As an individual I thought that my investment of time could produce a workable solution which has the potential to drastically increase the admissibility of digital evidence in the world judicial system which can lead to a higher conviction rate. This is urgent because of the ever-increasing amount of digital evidence that can be gathered in any type of crime. It is very difficult not to leave a digital fingerprint somewhere.

Can you tell us about your research methodology?

The main research method has been investigating current literature on the subject, this was not just simply an exercise to compare and contrast ideas and models as previous research has followed, but to start from the perspective of what makes digital evidence admissible. This in turn provided a lot of raw information on processes and standards.

I supported this with a questionnaire, and its emphasis was on understanding why evidence is inadmissible, and concentrating on if methods or standards were being followed. The research method was only selected to perform initial test of whether a global standard was feasible, not is it wanted.

An outcome of my research was that it is common thinking that a standard is necessary to provide digital forensics with a scientific foundation, supported by quality management systems.

What results are you seeing from your research so far?
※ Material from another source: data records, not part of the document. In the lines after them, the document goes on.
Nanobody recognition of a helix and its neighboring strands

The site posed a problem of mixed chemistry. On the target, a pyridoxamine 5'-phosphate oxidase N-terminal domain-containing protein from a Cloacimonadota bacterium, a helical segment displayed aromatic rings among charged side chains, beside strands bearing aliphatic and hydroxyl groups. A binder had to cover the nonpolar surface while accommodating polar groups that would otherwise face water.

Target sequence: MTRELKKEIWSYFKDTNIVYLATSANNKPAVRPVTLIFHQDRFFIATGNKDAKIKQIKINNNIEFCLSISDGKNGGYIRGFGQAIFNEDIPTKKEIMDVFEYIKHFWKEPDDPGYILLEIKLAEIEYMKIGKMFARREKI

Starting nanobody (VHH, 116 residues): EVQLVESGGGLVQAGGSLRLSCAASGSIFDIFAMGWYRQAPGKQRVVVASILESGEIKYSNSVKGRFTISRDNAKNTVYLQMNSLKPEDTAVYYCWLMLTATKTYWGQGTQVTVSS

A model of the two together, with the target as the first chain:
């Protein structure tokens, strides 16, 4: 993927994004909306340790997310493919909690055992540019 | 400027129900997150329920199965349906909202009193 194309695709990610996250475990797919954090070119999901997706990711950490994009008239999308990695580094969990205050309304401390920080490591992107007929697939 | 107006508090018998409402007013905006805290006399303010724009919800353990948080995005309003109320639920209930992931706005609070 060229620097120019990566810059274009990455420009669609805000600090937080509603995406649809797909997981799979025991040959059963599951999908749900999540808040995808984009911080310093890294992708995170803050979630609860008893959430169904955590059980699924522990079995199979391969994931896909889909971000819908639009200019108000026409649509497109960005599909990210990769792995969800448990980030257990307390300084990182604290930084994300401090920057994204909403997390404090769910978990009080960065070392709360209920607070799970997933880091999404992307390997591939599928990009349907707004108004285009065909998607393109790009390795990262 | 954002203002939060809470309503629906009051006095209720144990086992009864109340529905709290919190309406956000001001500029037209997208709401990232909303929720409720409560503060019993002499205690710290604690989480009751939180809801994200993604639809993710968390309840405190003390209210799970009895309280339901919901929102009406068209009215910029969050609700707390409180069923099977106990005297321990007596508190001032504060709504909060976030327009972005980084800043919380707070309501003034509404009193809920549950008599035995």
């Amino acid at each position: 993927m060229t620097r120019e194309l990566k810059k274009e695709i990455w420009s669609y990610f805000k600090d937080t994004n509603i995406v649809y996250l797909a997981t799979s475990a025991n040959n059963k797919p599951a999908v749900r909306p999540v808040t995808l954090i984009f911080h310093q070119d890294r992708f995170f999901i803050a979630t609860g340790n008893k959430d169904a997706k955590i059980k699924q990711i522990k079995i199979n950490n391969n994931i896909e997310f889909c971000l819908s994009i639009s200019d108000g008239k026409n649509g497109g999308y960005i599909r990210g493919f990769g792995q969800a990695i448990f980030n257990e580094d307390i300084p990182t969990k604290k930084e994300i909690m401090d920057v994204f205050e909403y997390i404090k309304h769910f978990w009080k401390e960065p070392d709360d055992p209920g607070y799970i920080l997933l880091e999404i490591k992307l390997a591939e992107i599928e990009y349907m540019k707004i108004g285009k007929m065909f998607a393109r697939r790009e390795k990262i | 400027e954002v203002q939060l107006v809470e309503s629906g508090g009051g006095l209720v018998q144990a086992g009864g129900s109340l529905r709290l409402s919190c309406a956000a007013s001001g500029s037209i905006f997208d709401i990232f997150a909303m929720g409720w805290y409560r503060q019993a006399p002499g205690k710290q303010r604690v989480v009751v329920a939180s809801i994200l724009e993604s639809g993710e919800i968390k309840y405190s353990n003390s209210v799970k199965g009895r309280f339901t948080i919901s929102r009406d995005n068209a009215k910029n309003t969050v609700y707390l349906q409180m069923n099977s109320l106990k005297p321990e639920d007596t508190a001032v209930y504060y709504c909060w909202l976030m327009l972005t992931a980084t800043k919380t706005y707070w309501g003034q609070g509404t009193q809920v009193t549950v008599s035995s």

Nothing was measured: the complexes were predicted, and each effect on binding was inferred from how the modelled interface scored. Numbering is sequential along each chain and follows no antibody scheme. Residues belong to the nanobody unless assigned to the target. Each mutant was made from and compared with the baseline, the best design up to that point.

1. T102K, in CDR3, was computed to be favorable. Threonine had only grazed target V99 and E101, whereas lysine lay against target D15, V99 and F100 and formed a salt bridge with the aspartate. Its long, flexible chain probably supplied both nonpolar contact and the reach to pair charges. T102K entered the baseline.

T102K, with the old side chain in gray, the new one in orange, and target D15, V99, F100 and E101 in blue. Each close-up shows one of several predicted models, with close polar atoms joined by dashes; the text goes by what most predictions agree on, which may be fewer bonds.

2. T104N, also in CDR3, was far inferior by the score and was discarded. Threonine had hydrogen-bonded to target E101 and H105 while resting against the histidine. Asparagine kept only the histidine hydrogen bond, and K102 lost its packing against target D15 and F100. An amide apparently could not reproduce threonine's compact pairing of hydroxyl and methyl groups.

The results have been very positive, the industry acknowledges that a standard is necessary at this point in the development of digital forensics as a science. Also, the results to date show that the majority of organisations do follow a standard either internal or external, and that codes of practise such as the ACPO code are well known throughout the industry.
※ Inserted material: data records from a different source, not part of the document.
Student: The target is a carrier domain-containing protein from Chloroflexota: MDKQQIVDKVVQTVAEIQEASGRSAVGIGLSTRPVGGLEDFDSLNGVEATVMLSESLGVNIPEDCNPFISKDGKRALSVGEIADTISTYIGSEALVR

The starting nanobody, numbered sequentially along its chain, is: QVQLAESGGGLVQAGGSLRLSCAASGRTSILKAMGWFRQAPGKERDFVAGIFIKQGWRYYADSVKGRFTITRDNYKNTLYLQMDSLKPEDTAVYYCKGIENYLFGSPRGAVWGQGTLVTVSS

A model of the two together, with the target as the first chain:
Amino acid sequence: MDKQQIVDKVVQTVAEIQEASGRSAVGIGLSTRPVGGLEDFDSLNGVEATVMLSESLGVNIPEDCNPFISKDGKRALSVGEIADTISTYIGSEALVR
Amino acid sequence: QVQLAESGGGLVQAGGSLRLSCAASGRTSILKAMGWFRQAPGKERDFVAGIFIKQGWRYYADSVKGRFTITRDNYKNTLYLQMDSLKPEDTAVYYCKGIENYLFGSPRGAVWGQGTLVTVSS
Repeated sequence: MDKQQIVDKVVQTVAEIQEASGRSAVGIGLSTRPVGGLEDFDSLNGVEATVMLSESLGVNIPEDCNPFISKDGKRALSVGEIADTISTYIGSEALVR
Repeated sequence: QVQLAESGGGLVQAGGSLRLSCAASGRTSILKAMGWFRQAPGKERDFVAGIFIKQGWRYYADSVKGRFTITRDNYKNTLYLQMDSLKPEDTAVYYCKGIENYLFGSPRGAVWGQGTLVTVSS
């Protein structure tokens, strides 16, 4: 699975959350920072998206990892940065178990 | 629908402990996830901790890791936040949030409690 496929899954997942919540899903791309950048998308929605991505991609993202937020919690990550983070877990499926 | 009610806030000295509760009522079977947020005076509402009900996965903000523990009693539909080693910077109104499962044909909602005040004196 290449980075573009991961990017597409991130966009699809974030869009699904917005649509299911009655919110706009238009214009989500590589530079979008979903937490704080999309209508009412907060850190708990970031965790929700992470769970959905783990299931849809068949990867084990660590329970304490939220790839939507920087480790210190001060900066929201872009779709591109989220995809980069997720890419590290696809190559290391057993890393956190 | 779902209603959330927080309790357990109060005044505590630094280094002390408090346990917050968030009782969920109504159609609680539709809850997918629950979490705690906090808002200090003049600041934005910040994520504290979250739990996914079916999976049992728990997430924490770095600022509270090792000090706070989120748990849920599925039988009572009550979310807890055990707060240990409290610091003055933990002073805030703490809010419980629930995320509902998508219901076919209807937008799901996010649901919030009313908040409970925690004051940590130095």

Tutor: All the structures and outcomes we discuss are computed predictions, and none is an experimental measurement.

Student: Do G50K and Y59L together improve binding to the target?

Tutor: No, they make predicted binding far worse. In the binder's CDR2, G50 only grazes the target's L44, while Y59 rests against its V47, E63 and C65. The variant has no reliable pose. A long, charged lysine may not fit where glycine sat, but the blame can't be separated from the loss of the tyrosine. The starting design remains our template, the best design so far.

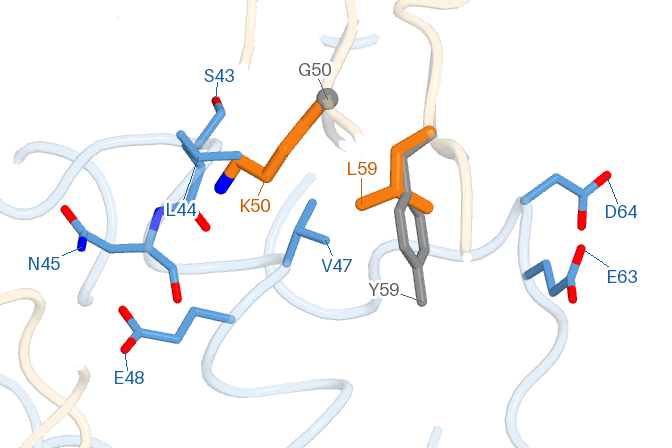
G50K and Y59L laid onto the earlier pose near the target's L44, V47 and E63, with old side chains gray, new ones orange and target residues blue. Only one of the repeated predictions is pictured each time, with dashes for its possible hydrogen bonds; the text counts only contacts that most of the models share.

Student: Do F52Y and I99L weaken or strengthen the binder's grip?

In your opinion, what are some of the challenges around standardisation, and how might they be addressed?

Currently there is an opportunity for a standard, however, there is weakness in the sharing of information. There are a lot of excellent practitioners who are achieving consistency but this is not being shared amongst other experts. Although a standard is required the industry leaders need to have a paradigm shift and take a leap of faith by collaborating and co-operating with each other on the world scene. Without this shift no matter how much effort, cajoling and controlling happens, a standard will not be produced or followed.

Current standards are too diverse and were developed from the old adage “let’s see what we have and develop it a bit further to improve it”. I believe this is the wrong approach and that a backward chaining approach would produce a standard that is fit for purpose.

What's next for you? What do you have planned for the future?

I plan to complete my current Masters and to progress the research in this area a little further. My expectation is to progress onto a PhD, dependent on my funding options, and to then spend my time on a full-time basis on this subject matter. I hope to be able to develop a world forum for experts to share information and to develop the key principles and ideals for a standard to be implemented that is global.

Finally, when you're not studying, what do you enjoy doing in your spare time?

When I am not studying, I have many hobbies. I like to keep fit and walk my two Staffordshire bull terriers every day. I like to read and complete crosswords and puzzles. The main hobby I have is that I am an adult volunteer in the Army Cadet Force where I hold a commission. I am responsible for running a Corps of Drums and I regularly play alongside my cadets. I am also learning to play a musical instrument, a soprano saxophone which I have just taken a Grade 1 Theory examination in. I enjoy motorcycling and cycling.